__What is required__: Return only the lines below starting at the line containing "We begin with" and ending at the line containing "## Heavy-chain Asp102Glu", both included, exactly as they are and with no pictures.

Items from a data source
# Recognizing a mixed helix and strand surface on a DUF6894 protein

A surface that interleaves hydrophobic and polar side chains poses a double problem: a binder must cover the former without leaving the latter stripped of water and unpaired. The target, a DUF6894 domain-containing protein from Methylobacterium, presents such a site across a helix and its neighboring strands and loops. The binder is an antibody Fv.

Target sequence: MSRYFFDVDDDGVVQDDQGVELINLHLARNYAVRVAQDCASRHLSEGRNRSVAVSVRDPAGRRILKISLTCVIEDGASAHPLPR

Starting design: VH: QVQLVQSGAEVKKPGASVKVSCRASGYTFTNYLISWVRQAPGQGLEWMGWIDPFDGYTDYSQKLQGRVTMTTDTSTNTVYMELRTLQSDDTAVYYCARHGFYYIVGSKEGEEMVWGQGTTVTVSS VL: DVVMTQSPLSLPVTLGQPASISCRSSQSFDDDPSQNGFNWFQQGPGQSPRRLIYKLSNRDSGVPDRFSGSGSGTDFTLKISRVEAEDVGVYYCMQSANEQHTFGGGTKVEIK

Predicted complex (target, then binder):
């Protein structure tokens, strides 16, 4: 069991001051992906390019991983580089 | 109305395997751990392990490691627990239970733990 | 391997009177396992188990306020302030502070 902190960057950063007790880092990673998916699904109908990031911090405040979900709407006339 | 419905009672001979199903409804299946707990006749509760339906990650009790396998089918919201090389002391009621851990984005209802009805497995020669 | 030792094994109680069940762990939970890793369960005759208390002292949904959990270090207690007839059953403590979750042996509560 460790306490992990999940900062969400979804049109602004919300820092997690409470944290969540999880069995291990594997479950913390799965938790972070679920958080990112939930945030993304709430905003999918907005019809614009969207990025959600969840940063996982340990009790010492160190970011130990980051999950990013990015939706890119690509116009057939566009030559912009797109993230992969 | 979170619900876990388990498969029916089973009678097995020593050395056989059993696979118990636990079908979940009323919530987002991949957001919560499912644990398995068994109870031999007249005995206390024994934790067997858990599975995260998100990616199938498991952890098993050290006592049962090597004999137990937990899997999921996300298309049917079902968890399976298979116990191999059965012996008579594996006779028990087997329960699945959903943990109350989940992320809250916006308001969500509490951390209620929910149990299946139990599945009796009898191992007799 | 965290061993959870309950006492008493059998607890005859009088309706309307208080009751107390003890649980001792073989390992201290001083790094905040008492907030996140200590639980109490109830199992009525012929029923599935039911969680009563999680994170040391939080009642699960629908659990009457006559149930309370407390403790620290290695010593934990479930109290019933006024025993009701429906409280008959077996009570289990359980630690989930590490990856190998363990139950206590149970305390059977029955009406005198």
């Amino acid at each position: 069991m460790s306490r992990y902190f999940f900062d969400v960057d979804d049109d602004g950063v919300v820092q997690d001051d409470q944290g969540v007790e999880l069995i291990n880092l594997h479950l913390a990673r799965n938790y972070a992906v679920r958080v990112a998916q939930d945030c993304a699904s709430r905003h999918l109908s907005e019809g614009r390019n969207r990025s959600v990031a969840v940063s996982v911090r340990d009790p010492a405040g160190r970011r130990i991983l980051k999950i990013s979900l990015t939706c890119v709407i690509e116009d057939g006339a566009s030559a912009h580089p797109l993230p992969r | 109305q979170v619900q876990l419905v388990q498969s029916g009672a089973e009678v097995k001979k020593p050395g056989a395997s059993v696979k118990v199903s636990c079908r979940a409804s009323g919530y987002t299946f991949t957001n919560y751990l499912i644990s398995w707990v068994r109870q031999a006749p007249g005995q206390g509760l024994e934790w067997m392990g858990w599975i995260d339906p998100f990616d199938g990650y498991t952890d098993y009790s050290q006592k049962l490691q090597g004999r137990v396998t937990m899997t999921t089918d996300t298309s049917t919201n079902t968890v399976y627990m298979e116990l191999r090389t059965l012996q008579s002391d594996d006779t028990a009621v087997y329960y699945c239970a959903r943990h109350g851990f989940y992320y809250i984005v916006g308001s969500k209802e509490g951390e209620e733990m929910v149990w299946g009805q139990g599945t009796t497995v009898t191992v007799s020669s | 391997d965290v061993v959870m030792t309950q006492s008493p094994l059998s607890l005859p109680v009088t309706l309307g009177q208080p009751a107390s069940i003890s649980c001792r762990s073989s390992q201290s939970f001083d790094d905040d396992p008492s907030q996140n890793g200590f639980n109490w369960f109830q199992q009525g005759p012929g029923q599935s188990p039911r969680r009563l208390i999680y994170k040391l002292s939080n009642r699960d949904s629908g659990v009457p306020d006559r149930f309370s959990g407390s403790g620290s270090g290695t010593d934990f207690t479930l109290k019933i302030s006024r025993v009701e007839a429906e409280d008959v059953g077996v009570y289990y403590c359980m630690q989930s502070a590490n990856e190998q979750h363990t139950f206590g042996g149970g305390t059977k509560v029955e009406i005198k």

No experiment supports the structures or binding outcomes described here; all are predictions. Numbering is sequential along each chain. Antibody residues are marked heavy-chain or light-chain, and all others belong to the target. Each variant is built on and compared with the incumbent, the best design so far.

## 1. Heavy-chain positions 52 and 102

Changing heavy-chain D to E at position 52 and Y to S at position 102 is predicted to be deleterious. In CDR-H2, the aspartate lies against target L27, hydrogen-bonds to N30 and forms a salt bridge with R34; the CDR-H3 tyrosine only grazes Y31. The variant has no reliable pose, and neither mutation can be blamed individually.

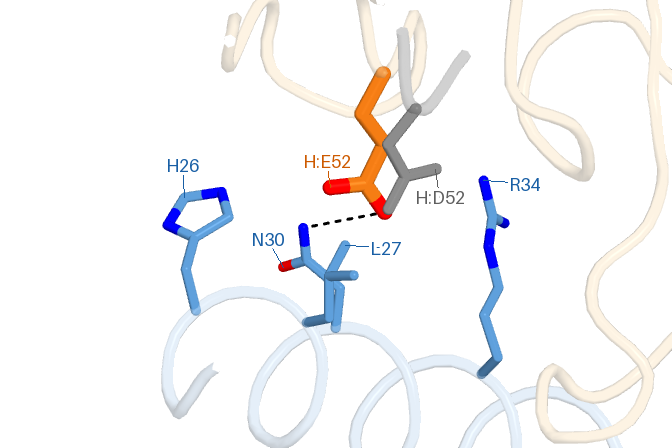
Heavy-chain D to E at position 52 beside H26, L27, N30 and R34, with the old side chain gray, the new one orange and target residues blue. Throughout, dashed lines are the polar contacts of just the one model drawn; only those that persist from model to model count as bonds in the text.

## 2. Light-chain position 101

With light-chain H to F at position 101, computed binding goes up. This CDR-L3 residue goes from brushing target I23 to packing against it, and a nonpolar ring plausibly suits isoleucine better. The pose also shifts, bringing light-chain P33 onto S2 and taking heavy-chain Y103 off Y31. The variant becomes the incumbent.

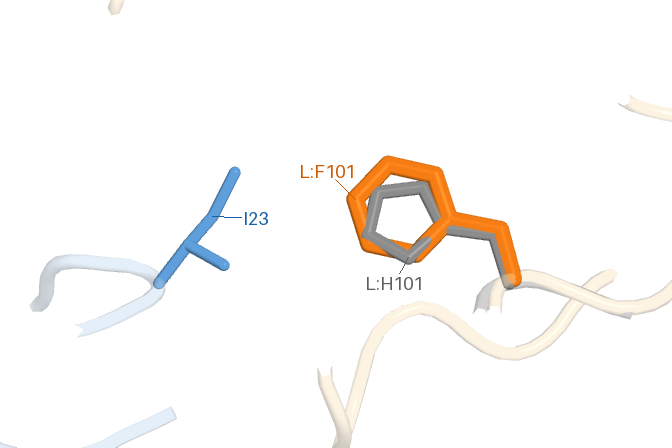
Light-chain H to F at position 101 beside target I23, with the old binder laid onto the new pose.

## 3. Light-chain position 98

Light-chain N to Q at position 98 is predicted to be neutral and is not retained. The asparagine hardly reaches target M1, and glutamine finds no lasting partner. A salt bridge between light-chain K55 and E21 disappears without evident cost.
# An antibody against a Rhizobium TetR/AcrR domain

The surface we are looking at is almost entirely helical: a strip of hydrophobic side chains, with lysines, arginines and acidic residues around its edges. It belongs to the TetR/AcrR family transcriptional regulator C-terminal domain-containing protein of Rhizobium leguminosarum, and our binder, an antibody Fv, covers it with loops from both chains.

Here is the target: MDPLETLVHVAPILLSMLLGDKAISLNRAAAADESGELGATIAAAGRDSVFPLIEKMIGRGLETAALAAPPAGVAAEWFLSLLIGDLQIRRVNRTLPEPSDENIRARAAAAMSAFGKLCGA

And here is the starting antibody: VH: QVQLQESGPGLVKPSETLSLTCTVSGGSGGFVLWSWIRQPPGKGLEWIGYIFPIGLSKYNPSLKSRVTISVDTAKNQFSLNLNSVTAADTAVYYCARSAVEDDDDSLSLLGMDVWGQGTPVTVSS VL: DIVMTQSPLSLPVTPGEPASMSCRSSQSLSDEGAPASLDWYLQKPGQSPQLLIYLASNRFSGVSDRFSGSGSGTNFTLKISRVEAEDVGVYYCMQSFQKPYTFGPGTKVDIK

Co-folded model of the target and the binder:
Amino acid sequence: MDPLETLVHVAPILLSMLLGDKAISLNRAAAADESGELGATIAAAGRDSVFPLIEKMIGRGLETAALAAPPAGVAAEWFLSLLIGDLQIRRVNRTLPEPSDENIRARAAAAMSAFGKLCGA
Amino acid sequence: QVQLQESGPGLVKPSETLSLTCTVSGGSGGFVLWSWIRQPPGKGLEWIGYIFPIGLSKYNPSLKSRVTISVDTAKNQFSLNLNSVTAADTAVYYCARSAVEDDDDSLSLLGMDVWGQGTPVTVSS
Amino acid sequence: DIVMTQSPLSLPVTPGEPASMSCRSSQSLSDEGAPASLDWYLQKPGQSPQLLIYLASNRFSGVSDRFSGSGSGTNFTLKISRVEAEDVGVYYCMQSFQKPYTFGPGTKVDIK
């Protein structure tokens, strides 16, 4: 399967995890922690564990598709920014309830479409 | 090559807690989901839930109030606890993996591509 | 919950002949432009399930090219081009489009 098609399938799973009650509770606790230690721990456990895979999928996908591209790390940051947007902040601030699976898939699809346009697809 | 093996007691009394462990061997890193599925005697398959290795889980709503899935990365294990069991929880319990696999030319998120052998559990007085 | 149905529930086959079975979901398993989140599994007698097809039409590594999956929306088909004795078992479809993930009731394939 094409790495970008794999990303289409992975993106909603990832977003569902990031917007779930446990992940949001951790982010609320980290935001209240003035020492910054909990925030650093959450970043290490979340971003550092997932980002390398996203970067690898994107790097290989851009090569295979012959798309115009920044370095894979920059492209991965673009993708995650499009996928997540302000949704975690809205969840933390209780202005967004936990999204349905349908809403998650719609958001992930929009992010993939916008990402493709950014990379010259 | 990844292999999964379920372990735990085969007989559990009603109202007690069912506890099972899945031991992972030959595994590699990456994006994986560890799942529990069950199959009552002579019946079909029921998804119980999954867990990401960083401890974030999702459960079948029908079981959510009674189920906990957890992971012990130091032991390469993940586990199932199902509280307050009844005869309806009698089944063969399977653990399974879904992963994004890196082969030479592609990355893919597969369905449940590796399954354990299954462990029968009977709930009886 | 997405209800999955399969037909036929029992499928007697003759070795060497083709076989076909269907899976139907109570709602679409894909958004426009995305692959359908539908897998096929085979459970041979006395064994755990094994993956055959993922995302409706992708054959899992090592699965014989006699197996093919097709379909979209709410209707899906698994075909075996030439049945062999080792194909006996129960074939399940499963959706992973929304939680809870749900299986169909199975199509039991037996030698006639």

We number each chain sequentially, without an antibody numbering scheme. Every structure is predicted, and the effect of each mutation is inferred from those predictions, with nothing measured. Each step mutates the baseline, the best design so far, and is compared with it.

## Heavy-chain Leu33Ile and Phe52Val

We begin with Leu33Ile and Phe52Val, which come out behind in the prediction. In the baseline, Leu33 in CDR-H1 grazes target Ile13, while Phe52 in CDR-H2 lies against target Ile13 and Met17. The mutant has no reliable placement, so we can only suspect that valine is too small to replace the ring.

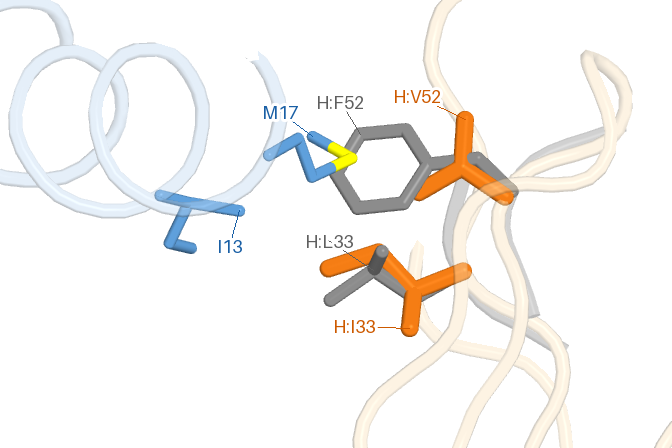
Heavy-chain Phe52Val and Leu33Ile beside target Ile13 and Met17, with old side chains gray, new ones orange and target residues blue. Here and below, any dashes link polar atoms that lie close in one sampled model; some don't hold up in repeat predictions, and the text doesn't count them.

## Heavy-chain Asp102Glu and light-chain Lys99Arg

...

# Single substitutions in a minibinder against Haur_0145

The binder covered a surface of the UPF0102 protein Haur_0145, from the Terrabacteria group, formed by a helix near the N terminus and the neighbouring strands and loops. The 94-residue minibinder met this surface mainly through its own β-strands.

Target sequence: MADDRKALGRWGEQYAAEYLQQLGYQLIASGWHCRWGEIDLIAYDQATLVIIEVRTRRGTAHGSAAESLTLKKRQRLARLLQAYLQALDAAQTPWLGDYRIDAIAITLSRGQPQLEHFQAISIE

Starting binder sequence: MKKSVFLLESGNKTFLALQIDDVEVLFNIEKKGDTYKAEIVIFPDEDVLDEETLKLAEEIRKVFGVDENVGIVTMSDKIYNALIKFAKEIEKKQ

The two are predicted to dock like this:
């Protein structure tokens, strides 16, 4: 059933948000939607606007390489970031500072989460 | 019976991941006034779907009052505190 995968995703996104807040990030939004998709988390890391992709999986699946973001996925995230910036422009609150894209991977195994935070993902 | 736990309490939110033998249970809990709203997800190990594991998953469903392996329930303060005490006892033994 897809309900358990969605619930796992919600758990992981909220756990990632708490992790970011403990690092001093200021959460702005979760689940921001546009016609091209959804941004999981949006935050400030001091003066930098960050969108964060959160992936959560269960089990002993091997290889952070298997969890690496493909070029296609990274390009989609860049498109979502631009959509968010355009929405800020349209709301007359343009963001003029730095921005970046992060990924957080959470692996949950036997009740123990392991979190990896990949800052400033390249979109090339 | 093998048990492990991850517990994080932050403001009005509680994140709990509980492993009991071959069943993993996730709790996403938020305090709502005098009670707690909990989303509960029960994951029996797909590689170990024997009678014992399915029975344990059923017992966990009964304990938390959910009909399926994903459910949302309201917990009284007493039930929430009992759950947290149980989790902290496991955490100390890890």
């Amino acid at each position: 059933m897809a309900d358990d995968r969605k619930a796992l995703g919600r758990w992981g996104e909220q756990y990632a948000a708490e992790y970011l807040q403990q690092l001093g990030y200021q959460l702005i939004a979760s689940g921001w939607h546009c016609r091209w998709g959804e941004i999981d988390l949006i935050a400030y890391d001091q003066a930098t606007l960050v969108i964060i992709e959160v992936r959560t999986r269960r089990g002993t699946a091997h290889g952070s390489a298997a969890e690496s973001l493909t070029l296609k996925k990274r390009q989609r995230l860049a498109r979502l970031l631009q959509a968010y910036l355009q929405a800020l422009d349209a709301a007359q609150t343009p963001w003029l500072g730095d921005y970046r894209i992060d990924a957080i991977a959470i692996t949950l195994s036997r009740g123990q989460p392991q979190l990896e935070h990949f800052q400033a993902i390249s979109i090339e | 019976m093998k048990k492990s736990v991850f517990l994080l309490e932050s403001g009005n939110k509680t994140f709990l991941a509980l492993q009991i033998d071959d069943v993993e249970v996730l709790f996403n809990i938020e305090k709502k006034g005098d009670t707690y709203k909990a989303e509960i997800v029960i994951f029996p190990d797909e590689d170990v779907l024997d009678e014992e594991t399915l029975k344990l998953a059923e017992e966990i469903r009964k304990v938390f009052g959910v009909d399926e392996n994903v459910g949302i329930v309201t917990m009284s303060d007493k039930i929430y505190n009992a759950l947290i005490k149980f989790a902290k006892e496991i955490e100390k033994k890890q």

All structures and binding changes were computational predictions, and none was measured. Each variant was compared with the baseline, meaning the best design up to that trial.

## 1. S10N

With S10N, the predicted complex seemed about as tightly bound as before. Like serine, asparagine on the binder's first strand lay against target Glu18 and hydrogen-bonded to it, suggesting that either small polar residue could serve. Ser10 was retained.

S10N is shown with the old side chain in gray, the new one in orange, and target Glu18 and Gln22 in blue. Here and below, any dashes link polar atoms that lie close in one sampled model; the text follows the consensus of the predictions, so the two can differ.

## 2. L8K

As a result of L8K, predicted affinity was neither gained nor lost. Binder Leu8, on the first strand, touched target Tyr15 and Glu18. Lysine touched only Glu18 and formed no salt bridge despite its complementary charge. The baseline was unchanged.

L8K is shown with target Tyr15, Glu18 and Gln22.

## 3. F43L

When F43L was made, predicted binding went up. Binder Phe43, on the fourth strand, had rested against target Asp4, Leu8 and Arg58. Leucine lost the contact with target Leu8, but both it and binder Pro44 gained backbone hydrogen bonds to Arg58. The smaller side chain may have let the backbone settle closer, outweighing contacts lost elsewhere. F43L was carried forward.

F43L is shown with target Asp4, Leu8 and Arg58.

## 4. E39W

__Solution below__:
We begin with Leu33Ile and Phe52Val, which come out behind in the prediction. In the baseline, Leu33 in CDR-H1 grazes target Ile13, while Phe52 in CDR-H2 lies against target Ile13 and Met17. The mutant has no reliable placement, so we can only suspect that valine is too small to replace the ring.

Heavy-chain Phe52Val and Leu33Ile beside target Ile13 and Met17, with old side chains gray, new ones orange and target residues blue. Here and below, any dashes link polar atoms that lie close in one sampled model; some don't hold up in repeat predictions, and the text doesn't count them.

## Heavy-chain Asp102Glu and light-chain Lys99Arg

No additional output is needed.